Check every line of the records below for the string "domain", then report only how many lines have it.

[Supplied material]

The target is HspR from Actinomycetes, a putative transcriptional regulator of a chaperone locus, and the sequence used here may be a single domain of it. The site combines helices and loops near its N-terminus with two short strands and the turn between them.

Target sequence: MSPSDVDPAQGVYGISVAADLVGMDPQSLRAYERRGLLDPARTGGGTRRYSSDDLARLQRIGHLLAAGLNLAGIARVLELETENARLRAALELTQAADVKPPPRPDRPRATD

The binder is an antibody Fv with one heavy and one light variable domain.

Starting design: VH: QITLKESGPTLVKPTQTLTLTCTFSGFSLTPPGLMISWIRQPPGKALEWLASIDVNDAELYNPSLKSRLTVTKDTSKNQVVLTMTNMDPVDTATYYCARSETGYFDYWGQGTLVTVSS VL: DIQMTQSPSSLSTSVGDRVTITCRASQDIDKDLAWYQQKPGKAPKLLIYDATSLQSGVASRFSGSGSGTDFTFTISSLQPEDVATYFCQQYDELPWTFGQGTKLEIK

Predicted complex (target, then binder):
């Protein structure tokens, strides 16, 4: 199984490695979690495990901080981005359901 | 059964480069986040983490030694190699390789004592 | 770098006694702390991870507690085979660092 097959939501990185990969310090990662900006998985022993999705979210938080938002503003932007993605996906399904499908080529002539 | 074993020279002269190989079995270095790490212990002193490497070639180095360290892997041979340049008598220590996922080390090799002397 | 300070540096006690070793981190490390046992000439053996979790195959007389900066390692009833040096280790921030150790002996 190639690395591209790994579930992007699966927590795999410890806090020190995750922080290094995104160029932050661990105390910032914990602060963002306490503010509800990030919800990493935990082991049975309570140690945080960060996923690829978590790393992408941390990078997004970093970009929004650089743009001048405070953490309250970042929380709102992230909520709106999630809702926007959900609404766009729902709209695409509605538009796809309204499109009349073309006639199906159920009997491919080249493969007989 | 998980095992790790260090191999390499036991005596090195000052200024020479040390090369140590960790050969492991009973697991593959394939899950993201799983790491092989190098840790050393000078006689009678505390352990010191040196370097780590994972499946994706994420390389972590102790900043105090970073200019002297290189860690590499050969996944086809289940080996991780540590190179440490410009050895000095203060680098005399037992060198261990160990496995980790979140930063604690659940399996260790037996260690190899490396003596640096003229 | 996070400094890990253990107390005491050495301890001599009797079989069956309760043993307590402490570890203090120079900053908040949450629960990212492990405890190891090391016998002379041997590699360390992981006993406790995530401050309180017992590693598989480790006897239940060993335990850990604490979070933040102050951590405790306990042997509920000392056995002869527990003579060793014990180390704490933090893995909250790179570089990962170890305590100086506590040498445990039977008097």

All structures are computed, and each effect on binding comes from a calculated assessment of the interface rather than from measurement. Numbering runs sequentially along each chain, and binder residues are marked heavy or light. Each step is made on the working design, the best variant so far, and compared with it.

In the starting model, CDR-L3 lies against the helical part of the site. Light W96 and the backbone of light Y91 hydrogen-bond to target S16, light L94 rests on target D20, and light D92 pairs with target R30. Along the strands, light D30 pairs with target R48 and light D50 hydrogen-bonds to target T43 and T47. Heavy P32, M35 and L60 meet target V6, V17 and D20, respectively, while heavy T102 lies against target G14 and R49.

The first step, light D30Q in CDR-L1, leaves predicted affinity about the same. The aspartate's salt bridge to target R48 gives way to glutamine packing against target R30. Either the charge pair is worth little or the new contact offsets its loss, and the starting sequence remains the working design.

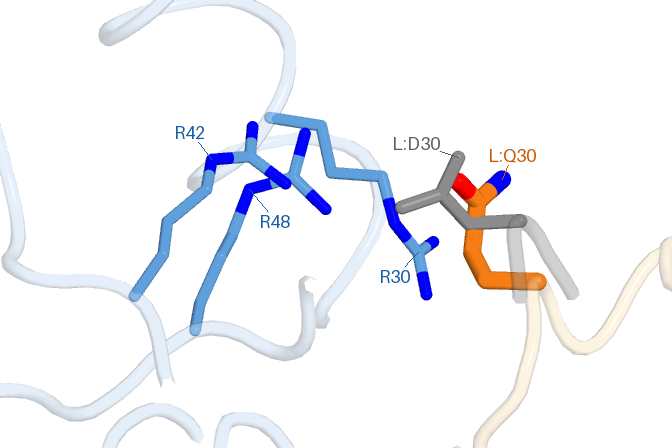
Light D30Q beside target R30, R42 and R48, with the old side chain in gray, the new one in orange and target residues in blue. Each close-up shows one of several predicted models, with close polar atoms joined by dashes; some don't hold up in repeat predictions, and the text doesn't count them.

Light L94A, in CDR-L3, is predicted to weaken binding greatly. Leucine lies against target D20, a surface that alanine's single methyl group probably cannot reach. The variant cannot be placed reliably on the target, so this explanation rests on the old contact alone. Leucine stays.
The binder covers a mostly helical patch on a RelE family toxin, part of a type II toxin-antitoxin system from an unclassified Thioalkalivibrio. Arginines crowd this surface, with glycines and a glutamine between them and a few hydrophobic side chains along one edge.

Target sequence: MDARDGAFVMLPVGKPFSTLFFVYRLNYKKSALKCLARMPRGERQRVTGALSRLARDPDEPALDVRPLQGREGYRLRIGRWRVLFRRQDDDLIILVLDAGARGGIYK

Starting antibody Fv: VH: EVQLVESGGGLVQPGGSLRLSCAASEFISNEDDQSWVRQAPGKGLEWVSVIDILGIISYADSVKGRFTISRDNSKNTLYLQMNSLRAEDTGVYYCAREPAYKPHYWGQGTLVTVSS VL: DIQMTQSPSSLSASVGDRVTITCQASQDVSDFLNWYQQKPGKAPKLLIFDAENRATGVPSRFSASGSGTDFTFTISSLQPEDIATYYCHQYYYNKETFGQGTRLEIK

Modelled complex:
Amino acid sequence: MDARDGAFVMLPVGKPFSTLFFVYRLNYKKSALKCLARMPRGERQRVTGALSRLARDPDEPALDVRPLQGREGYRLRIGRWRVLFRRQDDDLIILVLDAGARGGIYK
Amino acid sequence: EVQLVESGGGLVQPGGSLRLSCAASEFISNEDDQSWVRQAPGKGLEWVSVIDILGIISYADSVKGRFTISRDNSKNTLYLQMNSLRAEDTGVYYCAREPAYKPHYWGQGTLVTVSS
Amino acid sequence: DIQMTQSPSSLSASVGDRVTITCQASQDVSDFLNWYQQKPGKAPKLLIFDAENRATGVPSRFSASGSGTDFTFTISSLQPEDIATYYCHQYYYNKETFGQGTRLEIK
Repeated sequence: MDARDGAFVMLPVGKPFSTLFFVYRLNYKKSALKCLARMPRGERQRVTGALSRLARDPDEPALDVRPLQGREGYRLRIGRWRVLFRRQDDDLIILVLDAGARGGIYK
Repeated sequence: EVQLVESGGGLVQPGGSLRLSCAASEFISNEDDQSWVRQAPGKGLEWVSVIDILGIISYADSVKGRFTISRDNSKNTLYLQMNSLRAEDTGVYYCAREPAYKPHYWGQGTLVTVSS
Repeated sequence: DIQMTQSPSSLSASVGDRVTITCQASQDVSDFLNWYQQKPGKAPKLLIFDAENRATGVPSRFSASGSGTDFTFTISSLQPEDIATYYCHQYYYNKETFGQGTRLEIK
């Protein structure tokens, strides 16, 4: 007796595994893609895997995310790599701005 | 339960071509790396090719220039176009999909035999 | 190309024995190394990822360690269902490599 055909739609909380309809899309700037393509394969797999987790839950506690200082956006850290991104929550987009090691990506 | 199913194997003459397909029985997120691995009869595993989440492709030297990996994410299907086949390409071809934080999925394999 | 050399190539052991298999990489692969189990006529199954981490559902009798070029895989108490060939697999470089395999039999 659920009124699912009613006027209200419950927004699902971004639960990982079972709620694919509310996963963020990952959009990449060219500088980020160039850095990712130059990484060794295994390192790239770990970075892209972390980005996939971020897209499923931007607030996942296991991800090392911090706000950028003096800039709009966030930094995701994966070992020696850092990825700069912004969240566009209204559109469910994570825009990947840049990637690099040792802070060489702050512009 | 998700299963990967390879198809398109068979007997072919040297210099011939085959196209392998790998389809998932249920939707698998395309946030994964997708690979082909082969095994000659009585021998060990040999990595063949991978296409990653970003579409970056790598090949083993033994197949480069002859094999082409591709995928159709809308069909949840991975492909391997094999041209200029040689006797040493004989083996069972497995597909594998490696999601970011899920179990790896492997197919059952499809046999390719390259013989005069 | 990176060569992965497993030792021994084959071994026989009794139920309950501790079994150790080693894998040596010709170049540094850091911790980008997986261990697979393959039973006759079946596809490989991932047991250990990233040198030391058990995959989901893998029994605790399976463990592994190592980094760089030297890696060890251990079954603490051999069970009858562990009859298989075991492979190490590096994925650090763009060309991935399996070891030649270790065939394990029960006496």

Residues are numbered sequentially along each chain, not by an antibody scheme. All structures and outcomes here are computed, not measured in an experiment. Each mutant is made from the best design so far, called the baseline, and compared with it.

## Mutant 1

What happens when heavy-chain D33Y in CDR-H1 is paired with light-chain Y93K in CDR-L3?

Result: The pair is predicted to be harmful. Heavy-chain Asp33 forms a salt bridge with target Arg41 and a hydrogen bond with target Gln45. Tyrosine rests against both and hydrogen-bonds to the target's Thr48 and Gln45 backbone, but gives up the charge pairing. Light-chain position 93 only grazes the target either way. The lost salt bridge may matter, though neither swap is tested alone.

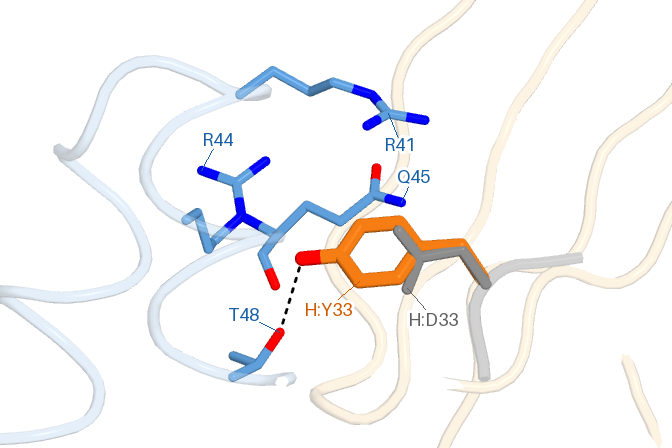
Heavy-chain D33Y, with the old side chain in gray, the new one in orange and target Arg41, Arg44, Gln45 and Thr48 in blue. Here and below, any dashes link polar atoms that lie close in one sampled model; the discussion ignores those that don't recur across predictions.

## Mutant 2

[/Supplied material]

Answer
2